歼七因为少了250公斤的载重,机体向上一跃,险而又险的避开标准2导弹的迎头一击,然而,这对歼七的逃生毫无作用,因为标准2的引信已经起爆,轰一声,空中炸开一团火球,歼七的左翼被彻底从机身上撕了下来,发动机熄火,完全失去动力,飞机陷入螺旋状态--余建文最后的意识是:“见鬼,居然没机会实施神风特击。”他的手一掰弹射座的操作手柄,腾一下,坐椅在底部火箭助推器的作用下,弹离了下坠的歼七,在空中绽开了一朵洁白的伞花。
歼七的残碎机体砸入大海,溅起了大大小小高高低低的水柱。
余建文昏迷过去了,逃生弹射可不是玩游乐园里的大风车,火箭助推器的力量很大,曾经有空军战士因为使用座椅弹射而把脊柱给震断的,余建文虽然没有被震断脊柱,可也震昏迷了过去。
所以,昏迷中的余建文没有看到,穿过宙斯盾的2座密集阵近程防御武器系统喷吐出来的弹幕,250公斤的航弹犹如天助一般,击中了宙斯盾的防空导弹发射舱,航弹击碎了发射舱的单薄舱盖后,在内部爆炸,引爆了另外几枚标准2,在宙斯盾的舰艏炸开了一个大洞,海水哗哗灌入了舱内。
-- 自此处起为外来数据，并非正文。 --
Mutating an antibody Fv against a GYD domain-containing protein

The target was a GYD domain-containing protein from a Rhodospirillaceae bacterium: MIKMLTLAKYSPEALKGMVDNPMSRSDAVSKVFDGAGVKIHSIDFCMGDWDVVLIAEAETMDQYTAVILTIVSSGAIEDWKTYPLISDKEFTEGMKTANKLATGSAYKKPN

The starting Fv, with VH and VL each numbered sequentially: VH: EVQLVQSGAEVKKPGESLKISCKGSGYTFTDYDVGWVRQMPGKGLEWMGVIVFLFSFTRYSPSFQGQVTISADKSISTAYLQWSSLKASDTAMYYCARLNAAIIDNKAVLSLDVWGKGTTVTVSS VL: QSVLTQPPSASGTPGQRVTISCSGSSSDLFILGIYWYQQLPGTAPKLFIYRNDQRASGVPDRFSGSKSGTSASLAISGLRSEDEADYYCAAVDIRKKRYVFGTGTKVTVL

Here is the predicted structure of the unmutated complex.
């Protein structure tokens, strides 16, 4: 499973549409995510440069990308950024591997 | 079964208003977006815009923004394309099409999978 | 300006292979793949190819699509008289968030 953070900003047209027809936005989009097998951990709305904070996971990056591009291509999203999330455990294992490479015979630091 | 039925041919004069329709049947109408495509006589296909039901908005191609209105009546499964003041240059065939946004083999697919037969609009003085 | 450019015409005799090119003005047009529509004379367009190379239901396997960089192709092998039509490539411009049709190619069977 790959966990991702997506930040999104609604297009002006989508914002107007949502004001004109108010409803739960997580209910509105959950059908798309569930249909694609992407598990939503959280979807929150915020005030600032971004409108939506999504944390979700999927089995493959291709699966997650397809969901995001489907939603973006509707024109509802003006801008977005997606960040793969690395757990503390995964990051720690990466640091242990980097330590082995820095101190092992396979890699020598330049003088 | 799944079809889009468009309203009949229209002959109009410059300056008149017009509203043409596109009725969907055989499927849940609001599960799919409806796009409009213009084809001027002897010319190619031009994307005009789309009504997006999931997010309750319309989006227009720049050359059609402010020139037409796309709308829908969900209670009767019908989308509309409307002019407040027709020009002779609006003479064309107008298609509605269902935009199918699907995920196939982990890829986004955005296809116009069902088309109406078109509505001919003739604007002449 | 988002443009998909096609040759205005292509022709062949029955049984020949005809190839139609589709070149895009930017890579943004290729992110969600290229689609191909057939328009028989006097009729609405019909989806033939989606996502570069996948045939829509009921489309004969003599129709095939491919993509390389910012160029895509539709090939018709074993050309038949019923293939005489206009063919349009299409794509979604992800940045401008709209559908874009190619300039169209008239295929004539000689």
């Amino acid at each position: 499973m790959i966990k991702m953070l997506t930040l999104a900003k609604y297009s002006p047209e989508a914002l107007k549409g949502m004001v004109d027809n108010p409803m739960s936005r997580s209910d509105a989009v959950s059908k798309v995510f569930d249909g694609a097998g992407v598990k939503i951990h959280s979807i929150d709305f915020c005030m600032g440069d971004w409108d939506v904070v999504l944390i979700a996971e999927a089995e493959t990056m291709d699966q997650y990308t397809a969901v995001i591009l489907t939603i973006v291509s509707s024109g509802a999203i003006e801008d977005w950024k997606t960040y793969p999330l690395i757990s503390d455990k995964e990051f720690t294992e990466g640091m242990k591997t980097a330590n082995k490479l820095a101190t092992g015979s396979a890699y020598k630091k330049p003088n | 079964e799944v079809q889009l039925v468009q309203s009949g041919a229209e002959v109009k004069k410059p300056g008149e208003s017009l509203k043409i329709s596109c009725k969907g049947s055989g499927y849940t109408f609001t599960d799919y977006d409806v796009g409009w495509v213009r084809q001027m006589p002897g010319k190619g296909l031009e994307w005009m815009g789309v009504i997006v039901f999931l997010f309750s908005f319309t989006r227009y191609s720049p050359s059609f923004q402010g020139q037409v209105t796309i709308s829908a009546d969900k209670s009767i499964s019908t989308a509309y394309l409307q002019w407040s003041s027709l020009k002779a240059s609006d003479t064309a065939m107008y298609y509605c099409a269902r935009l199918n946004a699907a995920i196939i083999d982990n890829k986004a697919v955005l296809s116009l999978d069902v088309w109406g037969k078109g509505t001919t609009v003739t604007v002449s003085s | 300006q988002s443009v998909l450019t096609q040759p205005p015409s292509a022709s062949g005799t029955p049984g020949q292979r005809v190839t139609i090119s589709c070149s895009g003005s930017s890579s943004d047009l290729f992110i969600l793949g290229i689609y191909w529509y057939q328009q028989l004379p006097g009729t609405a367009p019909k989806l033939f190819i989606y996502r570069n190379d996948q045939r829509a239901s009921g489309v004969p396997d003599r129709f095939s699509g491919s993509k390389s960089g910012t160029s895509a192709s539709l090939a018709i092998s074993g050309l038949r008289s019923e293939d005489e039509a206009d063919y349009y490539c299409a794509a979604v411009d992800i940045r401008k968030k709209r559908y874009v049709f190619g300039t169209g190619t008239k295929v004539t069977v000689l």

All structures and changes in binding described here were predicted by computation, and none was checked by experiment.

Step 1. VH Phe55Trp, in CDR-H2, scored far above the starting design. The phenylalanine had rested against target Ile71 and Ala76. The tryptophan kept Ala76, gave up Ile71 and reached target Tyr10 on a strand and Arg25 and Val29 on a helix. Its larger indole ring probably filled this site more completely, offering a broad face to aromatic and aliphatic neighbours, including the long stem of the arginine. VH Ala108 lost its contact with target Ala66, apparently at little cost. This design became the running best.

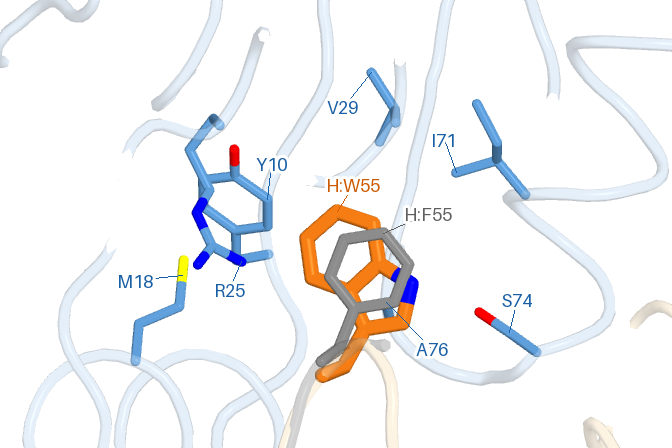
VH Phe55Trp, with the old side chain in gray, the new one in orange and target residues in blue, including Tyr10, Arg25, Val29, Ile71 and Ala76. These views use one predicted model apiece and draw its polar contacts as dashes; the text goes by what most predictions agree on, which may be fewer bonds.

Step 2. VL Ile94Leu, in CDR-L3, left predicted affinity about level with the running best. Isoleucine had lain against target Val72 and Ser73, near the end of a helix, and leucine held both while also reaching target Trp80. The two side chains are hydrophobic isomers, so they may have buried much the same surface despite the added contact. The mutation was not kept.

然而,这点伤势并没有让宙斯盾完全失去作战能力,它的四联装反射导弹发射筒**出一股热流,一枚鱼叉导弹飞射而出,向招宝山的威远城扑去。
用来反舰的鱼叉导弹,如果雷达制导系统软件进行一定的修改,就可以攻击海平面3米以上的陆地目标。
此前,因为鱼叉导弹太过珍贵,所以倭奴指挥智尸一直不舍得用,但歼七的自杀式攻击,让它认识到了支那人拼死一战的决心,于是向早已通过电子侦察系统,发现有大量无线电信号发射,确认是支那人指挥部的招宝山威远城,发射出了一枚鱼叉导弹。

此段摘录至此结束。